2016年10月、中国が主導するAIIB(アジアインフラ投資銀行)の顧問に就任した、鳩山友紀夫(由紀夫から改名)元内閣総理大臣。
しかし、元総理の国際機関への就任であり、そして21世紀のユーラシアインフラ投資の行方を左右する重要なニュースであるにも関わらず、日本の既存大手メディアはこのニュースを黙殺するか、あるいは偏見の色眼鏡をかけて、中国とAIIBを嘲り、見下し、鳩山氏を揶揄する論調の記事ばかりを流し、AIIBの実相をまともに報じようとしない。

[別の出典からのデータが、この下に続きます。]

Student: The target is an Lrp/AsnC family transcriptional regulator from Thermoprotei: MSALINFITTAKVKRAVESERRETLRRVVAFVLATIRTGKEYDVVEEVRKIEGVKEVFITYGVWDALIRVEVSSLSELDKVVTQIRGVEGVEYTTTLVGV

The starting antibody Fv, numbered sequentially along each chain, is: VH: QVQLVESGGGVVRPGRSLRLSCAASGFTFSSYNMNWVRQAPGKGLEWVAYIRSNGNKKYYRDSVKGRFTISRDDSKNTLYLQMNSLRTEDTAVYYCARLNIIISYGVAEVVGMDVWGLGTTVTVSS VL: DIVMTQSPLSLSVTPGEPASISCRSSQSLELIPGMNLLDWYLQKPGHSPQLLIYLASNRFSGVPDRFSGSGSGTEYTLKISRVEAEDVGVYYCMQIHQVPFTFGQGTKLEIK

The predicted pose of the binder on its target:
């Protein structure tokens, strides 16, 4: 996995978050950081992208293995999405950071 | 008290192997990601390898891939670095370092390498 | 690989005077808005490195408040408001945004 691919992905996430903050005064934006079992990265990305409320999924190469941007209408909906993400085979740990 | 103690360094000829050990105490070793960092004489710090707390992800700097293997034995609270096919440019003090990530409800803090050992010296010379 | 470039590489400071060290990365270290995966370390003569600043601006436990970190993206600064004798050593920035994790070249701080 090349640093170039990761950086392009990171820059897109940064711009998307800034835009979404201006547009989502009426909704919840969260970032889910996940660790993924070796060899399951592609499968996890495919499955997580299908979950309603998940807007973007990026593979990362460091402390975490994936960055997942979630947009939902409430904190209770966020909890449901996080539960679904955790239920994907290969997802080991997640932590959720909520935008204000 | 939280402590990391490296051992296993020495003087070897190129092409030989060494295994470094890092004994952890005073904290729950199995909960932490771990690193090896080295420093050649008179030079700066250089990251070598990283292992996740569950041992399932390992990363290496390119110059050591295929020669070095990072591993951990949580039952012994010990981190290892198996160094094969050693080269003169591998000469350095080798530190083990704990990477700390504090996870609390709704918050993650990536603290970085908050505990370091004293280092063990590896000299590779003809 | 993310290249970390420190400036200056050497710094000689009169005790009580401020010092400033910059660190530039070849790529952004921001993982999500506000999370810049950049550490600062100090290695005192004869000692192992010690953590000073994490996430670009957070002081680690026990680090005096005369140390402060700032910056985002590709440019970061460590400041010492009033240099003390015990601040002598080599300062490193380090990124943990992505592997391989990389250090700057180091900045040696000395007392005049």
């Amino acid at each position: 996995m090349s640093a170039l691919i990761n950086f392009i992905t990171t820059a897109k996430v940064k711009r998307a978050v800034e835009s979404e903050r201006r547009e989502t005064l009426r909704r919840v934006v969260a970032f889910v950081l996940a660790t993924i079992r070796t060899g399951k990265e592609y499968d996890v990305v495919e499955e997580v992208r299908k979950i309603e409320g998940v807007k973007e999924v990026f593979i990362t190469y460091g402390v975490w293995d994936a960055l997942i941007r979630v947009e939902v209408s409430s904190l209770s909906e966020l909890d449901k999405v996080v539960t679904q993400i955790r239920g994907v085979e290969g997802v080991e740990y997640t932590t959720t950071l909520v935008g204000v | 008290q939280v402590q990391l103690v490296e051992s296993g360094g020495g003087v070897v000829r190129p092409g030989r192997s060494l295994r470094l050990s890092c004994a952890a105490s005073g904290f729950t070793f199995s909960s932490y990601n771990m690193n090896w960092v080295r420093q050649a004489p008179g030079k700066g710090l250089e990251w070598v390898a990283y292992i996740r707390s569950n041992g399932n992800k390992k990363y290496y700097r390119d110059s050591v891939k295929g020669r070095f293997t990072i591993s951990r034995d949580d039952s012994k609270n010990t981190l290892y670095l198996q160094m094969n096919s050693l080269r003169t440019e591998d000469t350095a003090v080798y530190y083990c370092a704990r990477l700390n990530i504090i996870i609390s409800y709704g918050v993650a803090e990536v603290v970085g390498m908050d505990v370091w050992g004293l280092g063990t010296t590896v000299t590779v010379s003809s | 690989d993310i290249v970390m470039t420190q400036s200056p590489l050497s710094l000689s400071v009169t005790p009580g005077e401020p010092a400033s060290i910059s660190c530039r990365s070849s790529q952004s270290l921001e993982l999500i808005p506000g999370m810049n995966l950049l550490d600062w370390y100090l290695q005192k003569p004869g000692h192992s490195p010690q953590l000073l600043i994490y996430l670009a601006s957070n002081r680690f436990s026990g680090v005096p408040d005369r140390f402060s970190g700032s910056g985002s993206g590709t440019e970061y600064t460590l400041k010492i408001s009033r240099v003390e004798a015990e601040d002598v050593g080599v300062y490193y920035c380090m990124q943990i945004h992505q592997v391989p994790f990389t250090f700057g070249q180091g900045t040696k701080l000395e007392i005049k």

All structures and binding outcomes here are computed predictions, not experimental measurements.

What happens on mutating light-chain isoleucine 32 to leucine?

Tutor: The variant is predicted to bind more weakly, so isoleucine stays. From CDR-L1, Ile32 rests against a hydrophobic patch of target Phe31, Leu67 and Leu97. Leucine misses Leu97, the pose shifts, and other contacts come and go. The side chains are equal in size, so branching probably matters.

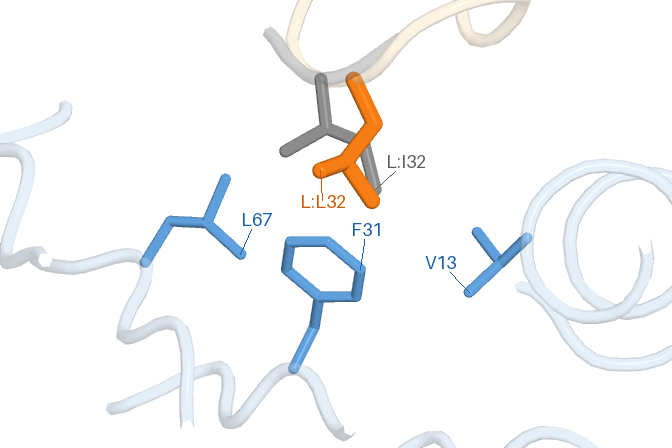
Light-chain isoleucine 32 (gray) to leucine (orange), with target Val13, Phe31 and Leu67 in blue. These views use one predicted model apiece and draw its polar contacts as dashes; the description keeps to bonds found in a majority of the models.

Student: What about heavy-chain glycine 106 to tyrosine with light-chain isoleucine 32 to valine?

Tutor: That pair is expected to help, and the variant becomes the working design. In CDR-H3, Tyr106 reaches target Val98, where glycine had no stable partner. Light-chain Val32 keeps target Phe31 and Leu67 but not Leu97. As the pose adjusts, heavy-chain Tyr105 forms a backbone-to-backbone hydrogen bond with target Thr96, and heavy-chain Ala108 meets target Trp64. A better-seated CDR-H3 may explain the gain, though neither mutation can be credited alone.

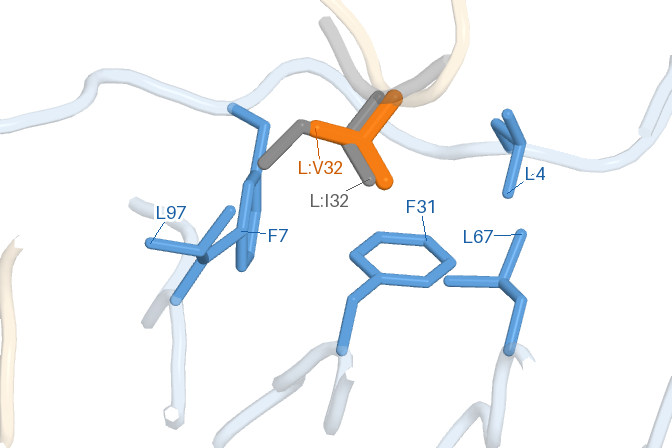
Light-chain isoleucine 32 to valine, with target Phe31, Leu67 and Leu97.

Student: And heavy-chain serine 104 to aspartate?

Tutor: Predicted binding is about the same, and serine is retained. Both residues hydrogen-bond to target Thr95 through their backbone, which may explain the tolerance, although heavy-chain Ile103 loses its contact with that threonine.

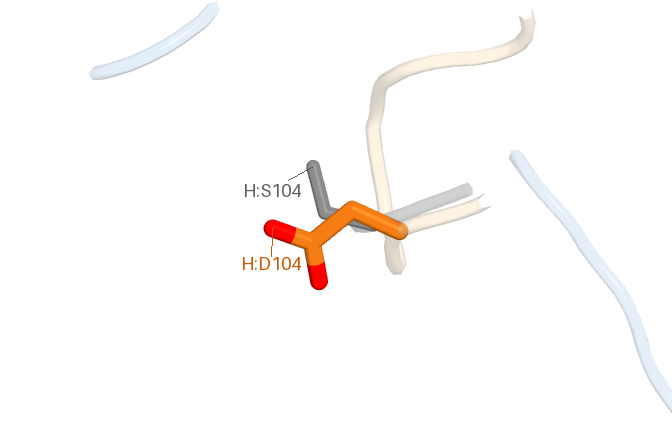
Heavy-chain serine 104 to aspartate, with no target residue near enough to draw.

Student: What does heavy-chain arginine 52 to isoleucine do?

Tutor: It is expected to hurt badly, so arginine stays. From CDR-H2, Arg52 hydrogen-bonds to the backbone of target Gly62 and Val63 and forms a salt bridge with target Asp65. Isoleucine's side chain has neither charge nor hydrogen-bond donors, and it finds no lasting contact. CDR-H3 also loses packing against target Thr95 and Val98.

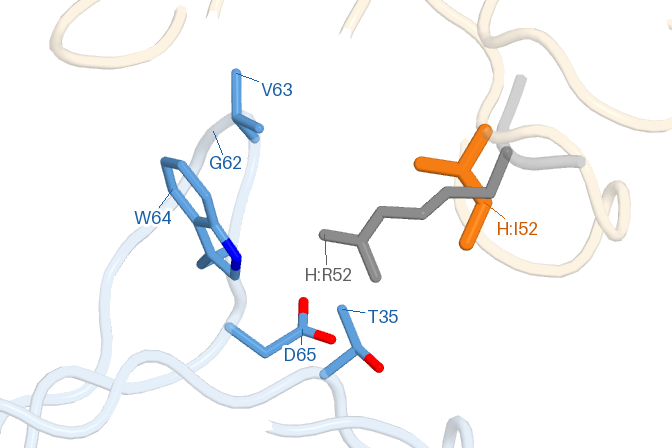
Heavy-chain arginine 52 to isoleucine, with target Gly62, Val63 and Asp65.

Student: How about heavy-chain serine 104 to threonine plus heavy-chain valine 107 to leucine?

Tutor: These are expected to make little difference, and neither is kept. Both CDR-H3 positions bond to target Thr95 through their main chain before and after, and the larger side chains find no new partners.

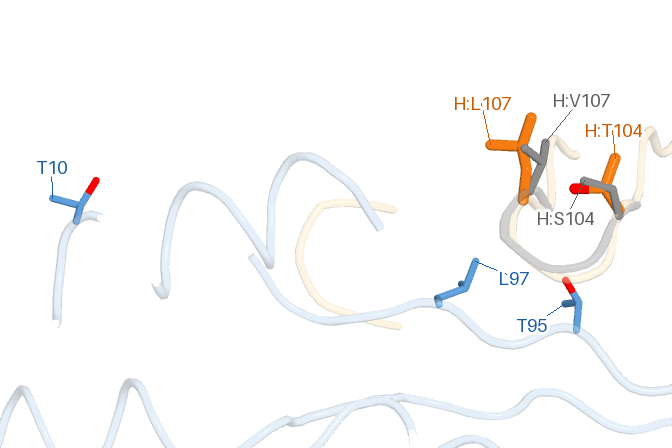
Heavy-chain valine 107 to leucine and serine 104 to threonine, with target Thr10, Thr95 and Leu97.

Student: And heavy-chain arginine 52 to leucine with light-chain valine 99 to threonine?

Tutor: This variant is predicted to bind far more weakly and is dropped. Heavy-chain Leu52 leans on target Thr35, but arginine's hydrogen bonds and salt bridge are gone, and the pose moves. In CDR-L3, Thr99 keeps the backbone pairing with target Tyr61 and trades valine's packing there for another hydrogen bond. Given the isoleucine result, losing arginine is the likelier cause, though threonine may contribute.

2015年の発足時、参加の是非をめぐって大きな議論を呼んだAIIB。結局、既存のADB(アジア開発銀行)を主導する日本と米国だけは参加を見送ったが、イギリスを皮切りに欧州諸国はなだれをうって参加を表明し、AIIBの加盟国は発足時の57カ国から増え続け、2017年にはADBの67カ国を上回る80カ国程度になる見込みだと言われている。
中国がAIIBを設立した背景にあるのが、習近平国家主席が2014年11月に提唱した「一帯一路」構想だ。
中国西部から中央アジアを経由してヨーロッパにつながる「シルクロード経済ベルト」と、中国沿岸部からアラビア半島を経由してアフリカ東岸を結ぶ「21世紀海上シルクロード」からなるこの壮大な経済圏構想は、ユーラシアの東西を陸と海でつなぎ、成長著しい中国やインド、資源の豊富なロシア、中央アジア、中東、そして一大消費地の欧州を直結させるので、実現すれば、世界経済のロジスティクス(物流)を大きく変えるインパクトを持つ。
アゼルバイジャンからトルコへのパイプライン事業など、一部はすでにAIIBによる融資によって現実のものとなりつつある。AIIBは、この「一帯一路」プロジェクトに資金を投じ、壮大な物流インフラ構築の実現を目指す役割を担っているのである。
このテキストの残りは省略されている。